= Campo Largo case =

2026 alleged UFO sighting in Brazil

The Campo Largo case refers to videos of unusual lights and sounds posted to social media by digital influencer Mayk Leão, who claimed he recorded unidentified flying objects from his farm on May 31, 2026, in the rural area of the municipality of Campo Largo, Paraná, Brazil. Leão's claims received widespread media coverage in Brazil, on social networks, and among UFOlogists. The lights in the video were later determined by image analysis as the misinterpretation of ground lights, likely from a nearby campsite called Chácara Paraíso.

== Claims ==
Mayk Leão, a nursing technician and digital influencer, lived alone on a rural property located in a region of forests and mountains within the municipality of Campo Largo. The site was known for housing hundreds of rescued animals and for its limited infrastructure, being accessible via an unpaved road and having restricted communication with urban areas.

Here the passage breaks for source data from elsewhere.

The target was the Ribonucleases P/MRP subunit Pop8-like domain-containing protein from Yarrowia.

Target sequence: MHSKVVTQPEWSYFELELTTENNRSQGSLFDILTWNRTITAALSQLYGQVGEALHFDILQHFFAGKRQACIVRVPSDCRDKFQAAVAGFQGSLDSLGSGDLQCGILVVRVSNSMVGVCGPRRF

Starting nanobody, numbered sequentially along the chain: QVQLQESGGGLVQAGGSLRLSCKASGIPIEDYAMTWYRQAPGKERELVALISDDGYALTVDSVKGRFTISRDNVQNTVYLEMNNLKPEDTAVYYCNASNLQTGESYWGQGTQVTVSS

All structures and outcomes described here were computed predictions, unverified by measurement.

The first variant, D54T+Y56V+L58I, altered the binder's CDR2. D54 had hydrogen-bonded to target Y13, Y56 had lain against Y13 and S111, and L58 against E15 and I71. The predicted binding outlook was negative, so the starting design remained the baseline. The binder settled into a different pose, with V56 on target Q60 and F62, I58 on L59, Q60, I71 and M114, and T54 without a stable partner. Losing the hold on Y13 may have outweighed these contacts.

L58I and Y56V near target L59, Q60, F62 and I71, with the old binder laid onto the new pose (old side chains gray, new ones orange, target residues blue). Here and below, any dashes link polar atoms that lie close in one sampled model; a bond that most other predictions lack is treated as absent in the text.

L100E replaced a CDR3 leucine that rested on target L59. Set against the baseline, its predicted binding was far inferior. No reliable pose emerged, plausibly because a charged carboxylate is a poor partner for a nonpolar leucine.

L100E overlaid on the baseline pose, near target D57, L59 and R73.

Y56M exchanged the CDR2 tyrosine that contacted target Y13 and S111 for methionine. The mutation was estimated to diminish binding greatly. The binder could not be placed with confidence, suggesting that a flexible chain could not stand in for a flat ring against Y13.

According to Leão, on the morning of May 31, 2026 the animals on the property showed signs of agitation, and he initially believed it to be the presence of some wild predator. Leão said he found part of an electric fence knocked down, and claimed to have heard unusual sounds coming from the vegetation he described as metallic clicks, roars, and mechanical noises. Leão said that later in the day he heard noises resembled gears, ratchets, or the passage of a large vessel over his residence. Leão livestreamed and also posted recordings claimed to be of these sounds on his social media.

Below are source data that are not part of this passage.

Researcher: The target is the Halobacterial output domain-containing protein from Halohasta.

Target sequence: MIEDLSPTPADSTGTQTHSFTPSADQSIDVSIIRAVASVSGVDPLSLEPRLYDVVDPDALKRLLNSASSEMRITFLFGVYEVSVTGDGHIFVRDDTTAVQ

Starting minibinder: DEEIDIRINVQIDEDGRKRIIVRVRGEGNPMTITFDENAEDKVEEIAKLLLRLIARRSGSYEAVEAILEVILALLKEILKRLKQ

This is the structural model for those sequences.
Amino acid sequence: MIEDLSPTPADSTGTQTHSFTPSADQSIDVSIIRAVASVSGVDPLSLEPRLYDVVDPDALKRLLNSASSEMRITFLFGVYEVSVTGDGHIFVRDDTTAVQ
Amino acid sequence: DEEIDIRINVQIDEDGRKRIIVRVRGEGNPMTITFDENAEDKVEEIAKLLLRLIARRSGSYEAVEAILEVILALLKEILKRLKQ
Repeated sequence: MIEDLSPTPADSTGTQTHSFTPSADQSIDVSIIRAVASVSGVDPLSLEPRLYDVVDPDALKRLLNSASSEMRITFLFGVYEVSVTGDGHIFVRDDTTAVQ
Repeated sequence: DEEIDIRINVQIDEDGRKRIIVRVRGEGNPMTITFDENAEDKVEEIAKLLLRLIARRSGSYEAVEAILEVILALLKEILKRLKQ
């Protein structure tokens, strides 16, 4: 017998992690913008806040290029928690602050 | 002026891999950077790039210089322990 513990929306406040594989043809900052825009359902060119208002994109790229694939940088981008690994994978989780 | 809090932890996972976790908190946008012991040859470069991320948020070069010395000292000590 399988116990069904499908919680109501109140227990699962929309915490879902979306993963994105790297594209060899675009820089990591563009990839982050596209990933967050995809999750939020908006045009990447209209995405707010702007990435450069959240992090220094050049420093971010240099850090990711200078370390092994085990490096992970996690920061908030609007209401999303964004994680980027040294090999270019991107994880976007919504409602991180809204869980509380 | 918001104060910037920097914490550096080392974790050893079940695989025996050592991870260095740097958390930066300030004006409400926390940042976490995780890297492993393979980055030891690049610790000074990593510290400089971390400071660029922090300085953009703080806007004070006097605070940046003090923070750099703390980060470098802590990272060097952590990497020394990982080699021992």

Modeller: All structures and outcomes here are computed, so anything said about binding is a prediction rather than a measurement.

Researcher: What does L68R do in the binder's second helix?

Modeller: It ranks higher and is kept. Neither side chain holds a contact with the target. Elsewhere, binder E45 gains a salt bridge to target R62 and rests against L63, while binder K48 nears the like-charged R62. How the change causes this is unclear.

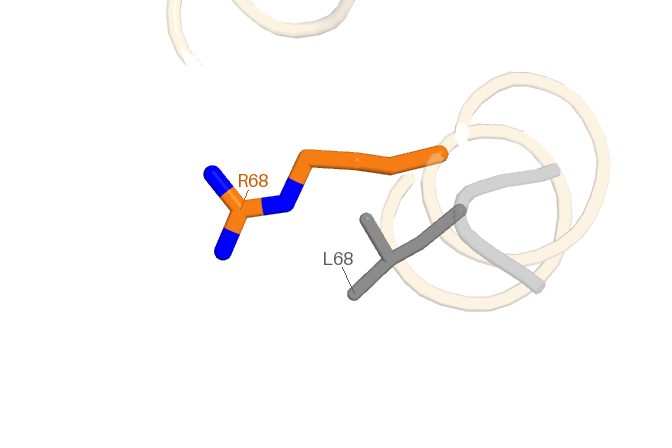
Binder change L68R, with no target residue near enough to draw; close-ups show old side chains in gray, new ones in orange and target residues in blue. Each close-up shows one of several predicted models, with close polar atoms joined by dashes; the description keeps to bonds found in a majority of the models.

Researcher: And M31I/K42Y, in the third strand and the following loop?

Leão claimed that on the same evening, he observed bright lights over a forested area located several kilometers from his residence. According to his account, the lights were above the trees and near a riverbed, remaining visible for approximately twenty to forty minutes. Leão posted media of lights in a circular formation alternating in intensity and position. The images were widely shared on social media, reaching millions of views within a few days. Subsequently, Leão claimed to have observed a second, larger object moving over the property, and produced a drawing representing the shape he believed he had seen.

== Reaction ==
The release of Leão's videos generated intense public reaction and media coverage in Brazil, and even some international media outlets. Leão's number of followers increased significantly.

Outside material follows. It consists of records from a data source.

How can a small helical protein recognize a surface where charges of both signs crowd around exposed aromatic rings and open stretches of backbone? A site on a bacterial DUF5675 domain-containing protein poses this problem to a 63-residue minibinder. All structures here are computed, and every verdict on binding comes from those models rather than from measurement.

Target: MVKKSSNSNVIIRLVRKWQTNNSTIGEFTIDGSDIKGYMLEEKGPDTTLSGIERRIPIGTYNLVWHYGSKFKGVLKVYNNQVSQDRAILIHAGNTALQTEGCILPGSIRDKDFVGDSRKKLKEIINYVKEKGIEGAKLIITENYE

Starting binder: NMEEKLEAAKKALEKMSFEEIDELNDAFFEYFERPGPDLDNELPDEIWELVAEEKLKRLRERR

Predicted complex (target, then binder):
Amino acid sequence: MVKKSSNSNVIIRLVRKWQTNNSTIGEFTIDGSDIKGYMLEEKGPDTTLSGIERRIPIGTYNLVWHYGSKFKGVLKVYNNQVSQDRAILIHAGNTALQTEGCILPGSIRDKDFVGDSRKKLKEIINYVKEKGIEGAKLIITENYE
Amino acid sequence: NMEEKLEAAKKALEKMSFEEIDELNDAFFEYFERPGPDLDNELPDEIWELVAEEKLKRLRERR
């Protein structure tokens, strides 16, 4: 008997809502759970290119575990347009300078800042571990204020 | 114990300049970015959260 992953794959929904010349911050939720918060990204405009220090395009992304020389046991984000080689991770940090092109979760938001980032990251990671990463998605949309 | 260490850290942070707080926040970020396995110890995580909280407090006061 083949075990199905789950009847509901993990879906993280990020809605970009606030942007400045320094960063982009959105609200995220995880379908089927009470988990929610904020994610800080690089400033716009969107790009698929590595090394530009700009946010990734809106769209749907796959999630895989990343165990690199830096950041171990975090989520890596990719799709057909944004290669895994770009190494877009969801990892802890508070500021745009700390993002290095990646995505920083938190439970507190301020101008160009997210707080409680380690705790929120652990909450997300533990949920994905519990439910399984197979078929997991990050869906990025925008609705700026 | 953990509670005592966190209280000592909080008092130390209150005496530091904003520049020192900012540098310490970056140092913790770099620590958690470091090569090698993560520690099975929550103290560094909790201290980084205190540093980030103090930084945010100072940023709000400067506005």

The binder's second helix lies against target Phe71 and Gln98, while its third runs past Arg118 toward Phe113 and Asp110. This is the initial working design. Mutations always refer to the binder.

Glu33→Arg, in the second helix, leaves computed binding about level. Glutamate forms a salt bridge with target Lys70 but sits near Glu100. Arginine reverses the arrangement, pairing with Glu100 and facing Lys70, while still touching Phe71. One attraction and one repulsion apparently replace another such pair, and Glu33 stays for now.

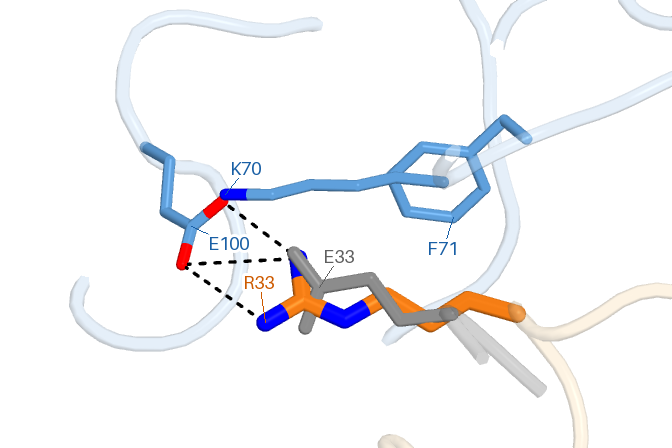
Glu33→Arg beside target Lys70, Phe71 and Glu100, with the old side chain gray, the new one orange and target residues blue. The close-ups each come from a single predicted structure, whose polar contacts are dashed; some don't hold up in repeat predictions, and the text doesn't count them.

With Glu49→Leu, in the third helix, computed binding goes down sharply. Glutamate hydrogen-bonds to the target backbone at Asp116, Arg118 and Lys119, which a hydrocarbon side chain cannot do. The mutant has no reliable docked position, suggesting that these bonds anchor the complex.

The images in Leão's videos were attributed to various causes, including drones, atmospheric phenomena, conventional aircraft, or optical effects resulting from distance and filming conditions, while some UFOlogists claimed they could be evidence of UFO's and expressed interest in analyzing the site and the original recording files.

In a statement released to the press, the Brazilian Air Force, through the Department of Airspace Control, informed that no unknown object was detected by air defense radars in the region during the period of the alleged sighting, adding that airspace control occurred within normal parameters.

Internet users compared the sounds in Leão's video and sound effects present in the trailer for Steven Spielberg's film Disclosure Day, and speculated it was a marketing promotion.

The widespread reaction also led to statements from public figures and artists, including singer Anitta, who expressed support for the influencer following the threats and virtual attacks he reported as a result of his claims. Host and survivalist Luciano Tigre hiked to the location he believed to be the area where the sighting occurred.

According to Brazilian news site Jundiai Agora, by tracking coordinates from Leão's residence, an image analyst later showed that the lights recorded on the night of May 31st were most likely emanated from a specific escarpment near a campsite called Chácara Paraíso. The analysis concluded that the distance and atmospheric conditions produced an unusual visual effect, and that Leão probably didn't observe it every night since the campsite's lights are turned off during periods of no occupancy.